ZONAUTARA.com – Malam itu, Rabu (20/8/2025), gedung DPRD Sitaro di Kelurahan Bebali seketika gelap gulita. Lampu mati, listrik padam, dan seluruh ruang rapat paripurna hanya diterangi cahaya ponsel para anggota dewan.
Namun, di tengah kegelapan itulah sebuah keputusan besar diambil. Rencana Pembangunan Jangka Menengah Daerah (RPJMD) 2025–2029—dokumen yang akan menentukan arah pembangunan Siau Tagulandang Biaro lima tahun ke depan—disahkan menjadi Peraturan Daerah.

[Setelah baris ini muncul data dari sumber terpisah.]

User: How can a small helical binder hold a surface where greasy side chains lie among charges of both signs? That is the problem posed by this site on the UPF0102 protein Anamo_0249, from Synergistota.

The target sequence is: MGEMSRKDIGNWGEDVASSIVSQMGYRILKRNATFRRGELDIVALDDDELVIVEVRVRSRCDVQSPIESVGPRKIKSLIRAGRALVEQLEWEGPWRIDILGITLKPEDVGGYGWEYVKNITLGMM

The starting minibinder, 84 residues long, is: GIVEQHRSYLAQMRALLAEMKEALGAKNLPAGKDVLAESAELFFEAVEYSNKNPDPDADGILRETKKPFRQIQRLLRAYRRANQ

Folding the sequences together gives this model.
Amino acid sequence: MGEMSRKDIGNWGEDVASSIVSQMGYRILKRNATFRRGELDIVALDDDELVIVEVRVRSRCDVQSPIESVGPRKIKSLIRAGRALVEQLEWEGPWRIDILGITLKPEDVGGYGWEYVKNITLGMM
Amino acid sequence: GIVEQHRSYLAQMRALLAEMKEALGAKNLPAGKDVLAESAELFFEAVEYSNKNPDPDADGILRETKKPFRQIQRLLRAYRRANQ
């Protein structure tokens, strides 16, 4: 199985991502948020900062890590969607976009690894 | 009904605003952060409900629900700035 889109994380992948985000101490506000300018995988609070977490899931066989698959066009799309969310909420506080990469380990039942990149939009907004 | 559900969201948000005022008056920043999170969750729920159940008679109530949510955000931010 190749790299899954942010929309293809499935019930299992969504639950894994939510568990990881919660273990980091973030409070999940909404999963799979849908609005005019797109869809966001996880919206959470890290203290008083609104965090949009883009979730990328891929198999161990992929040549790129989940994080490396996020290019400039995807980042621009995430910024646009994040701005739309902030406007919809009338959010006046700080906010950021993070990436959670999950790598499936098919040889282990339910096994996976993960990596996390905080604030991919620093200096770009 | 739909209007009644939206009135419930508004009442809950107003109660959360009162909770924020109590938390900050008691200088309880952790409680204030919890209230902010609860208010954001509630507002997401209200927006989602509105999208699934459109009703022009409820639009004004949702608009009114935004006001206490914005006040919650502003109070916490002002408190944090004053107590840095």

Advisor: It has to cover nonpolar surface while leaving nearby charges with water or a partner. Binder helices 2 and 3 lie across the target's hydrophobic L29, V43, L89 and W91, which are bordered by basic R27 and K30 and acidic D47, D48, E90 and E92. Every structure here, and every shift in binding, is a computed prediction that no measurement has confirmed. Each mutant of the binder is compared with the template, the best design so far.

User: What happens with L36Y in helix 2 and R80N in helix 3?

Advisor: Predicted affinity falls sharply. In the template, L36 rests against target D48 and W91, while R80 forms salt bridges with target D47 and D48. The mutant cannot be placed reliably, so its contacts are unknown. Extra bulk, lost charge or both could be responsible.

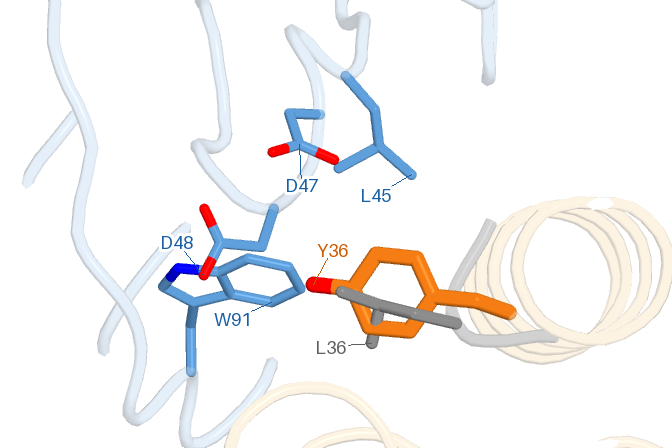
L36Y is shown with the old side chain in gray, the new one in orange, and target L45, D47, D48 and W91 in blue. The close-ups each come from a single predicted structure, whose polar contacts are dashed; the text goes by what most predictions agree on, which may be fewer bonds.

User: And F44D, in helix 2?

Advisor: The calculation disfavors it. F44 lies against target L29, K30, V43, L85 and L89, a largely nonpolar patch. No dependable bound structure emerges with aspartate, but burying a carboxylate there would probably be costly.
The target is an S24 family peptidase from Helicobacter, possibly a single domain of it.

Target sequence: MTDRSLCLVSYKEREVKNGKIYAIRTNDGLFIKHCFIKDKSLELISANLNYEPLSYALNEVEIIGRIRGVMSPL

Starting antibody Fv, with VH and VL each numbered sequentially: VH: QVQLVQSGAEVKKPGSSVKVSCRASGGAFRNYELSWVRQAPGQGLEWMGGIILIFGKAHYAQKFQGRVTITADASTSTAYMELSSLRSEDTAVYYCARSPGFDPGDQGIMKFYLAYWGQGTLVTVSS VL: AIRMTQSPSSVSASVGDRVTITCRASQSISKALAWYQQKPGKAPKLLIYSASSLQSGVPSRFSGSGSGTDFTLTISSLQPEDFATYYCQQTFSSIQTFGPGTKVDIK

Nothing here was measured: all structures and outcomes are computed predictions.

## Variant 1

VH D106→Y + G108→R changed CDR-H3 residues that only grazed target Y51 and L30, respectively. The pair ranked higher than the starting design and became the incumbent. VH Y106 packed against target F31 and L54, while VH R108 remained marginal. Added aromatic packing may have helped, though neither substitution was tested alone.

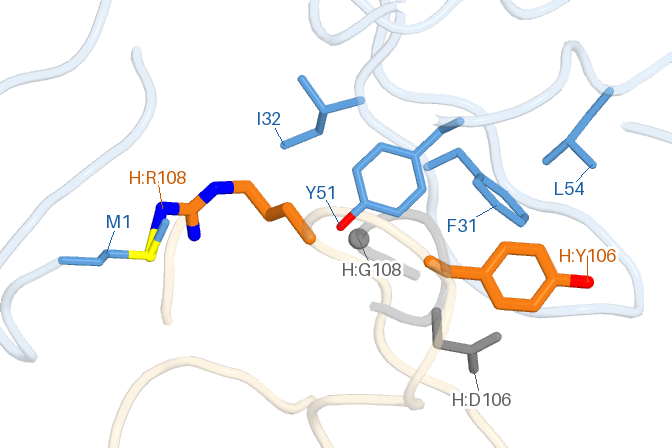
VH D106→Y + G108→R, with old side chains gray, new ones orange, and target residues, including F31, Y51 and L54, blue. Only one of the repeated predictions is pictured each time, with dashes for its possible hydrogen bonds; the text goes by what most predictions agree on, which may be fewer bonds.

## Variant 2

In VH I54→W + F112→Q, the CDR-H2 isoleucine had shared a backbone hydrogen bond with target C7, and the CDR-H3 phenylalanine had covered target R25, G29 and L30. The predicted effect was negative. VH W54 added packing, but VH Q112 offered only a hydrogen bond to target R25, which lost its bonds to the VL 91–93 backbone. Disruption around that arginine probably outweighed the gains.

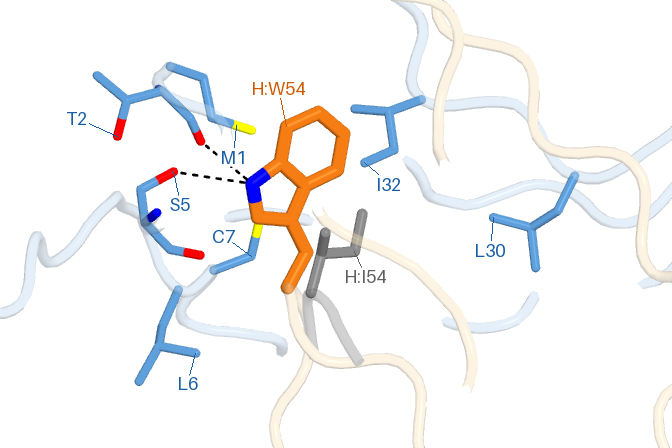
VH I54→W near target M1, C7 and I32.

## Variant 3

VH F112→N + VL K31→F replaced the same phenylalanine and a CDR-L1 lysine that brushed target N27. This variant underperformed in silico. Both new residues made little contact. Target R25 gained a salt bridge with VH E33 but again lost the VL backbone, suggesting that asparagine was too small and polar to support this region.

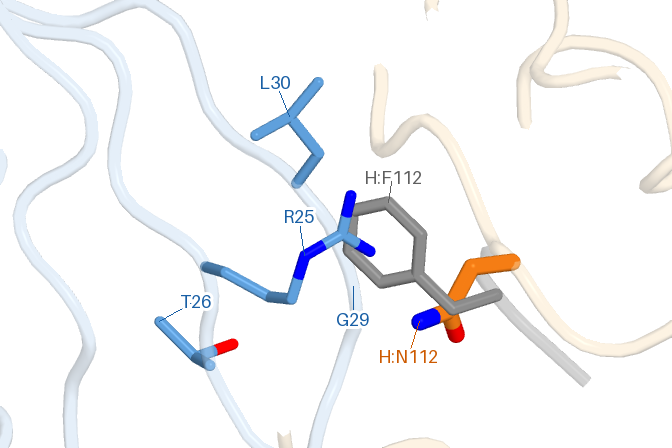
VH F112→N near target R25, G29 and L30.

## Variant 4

Bupati Chyntia Kalangit dan Ketua DPRD Djon Ponto Janis tetap melanjutkan sidang. Palu diketuk dalam temaram, tanda sahnya visi besar “Sitaro Masadada: Maju, Sejahtera, Damai, dan Dahsyat.” Momen bersejarah itu justru terjadi di ruang yang gelap, di sebuah kabupaten yang masih berjuang mendapatkan listrik stabil.
“Rapat sepenting ini harus digelar dalam gelap. PLN benar-benar tidak berkinerja baik. Masyarakat sudah sangat dirugikan,” ujar Djon lantang, mengekspresikan keresahan yang sudah lama dirasakan warga kepulauan.

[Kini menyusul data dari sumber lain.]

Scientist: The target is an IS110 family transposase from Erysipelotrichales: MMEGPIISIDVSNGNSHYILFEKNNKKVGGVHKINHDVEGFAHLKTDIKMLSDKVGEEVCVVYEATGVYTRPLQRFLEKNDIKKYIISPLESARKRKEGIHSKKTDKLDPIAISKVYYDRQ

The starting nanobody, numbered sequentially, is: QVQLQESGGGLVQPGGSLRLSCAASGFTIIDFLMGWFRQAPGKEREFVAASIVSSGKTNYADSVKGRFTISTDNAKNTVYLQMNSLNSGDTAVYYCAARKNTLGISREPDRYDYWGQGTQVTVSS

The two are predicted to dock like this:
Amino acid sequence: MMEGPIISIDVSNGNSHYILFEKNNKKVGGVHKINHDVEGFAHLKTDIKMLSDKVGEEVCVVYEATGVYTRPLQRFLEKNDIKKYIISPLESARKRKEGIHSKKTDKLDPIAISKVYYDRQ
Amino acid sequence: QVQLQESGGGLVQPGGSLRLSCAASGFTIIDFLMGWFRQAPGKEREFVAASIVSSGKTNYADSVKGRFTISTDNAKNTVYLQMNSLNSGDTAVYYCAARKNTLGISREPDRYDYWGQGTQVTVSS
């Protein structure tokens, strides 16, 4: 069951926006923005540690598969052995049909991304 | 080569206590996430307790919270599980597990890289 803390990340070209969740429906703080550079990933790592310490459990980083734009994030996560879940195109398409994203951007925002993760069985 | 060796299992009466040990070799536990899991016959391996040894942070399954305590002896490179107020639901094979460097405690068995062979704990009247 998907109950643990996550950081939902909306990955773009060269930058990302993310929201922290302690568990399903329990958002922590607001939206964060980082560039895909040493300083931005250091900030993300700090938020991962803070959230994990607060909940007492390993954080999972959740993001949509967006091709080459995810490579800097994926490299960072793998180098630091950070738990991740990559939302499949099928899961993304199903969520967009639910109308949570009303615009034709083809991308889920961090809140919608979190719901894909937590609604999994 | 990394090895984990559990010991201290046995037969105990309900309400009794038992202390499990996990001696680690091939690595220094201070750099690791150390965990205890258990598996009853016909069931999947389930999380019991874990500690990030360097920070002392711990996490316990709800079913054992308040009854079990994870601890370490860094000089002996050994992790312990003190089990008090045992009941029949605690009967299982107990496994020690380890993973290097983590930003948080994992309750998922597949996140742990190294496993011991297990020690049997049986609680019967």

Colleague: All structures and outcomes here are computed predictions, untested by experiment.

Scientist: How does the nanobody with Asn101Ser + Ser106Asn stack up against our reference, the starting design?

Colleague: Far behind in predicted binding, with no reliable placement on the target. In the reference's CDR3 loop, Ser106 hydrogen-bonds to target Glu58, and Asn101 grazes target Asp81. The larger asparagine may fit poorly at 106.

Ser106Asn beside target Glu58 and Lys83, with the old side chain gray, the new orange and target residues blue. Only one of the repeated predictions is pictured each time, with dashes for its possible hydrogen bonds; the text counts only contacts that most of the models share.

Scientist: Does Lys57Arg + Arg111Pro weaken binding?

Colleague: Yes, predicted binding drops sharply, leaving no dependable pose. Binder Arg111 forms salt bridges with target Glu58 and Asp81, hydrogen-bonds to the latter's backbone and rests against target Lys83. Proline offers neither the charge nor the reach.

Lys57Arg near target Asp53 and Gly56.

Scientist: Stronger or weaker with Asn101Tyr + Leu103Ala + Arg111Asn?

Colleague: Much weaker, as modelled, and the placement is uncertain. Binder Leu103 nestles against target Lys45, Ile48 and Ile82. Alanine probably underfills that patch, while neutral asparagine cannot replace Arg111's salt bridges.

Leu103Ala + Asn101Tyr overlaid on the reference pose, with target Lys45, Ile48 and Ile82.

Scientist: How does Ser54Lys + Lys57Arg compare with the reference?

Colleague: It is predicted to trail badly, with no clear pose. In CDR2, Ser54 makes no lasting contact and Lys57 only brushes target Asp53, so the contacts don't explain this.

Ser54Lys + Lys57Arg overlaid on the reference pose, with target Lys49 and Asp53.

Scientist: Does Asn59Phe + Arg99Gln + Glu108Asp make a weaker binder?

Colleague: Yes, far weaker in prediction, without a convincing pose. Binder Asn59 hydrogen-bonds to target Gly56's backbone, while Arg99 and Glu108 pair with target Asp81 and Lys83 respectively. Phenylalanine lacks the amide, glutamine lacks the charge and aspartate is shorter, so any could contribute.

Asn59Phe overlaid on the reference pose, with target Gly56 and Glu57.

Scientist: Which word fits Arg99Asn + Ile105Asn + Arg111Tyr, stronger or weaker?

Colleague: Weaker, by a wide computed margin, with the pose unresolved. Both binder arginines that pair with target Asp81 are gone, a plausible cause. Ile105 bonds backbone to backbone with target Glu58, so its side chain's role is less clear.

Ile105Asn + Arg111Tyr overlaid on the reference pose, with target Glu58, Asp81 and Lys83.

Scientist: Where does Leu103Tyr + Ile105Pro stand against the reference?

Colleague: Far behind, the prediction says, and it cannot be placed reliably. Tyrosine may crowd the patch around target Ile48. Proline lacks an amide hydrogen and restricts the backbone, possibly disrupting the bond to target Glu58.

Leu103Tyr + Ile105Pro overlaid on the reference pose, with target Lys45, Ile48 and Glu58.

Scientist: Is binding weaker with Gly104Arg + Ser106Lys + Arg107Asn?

Foto dari ruang sidang malam itu begitu kuat: pemimpin daerah, para wakil rakyat, dan dokumen penting tentang masa depan ditandatangani dengan cahaya seadanya. Sebuah simbol ironis dari kehidupan di wilayah 3T (tertinggal, terdepan dan terluar), daerah perbatasan, yang sedang bermimpi besar tetapi masih tertatih memenuhi kebutuhan dasarnya.
Sitaro punya arah baru, tetapi juga pekerjaan rumah besar: memastikan listrik menyala terang, agar pembangunan tak lagi digariskan dalam gelap.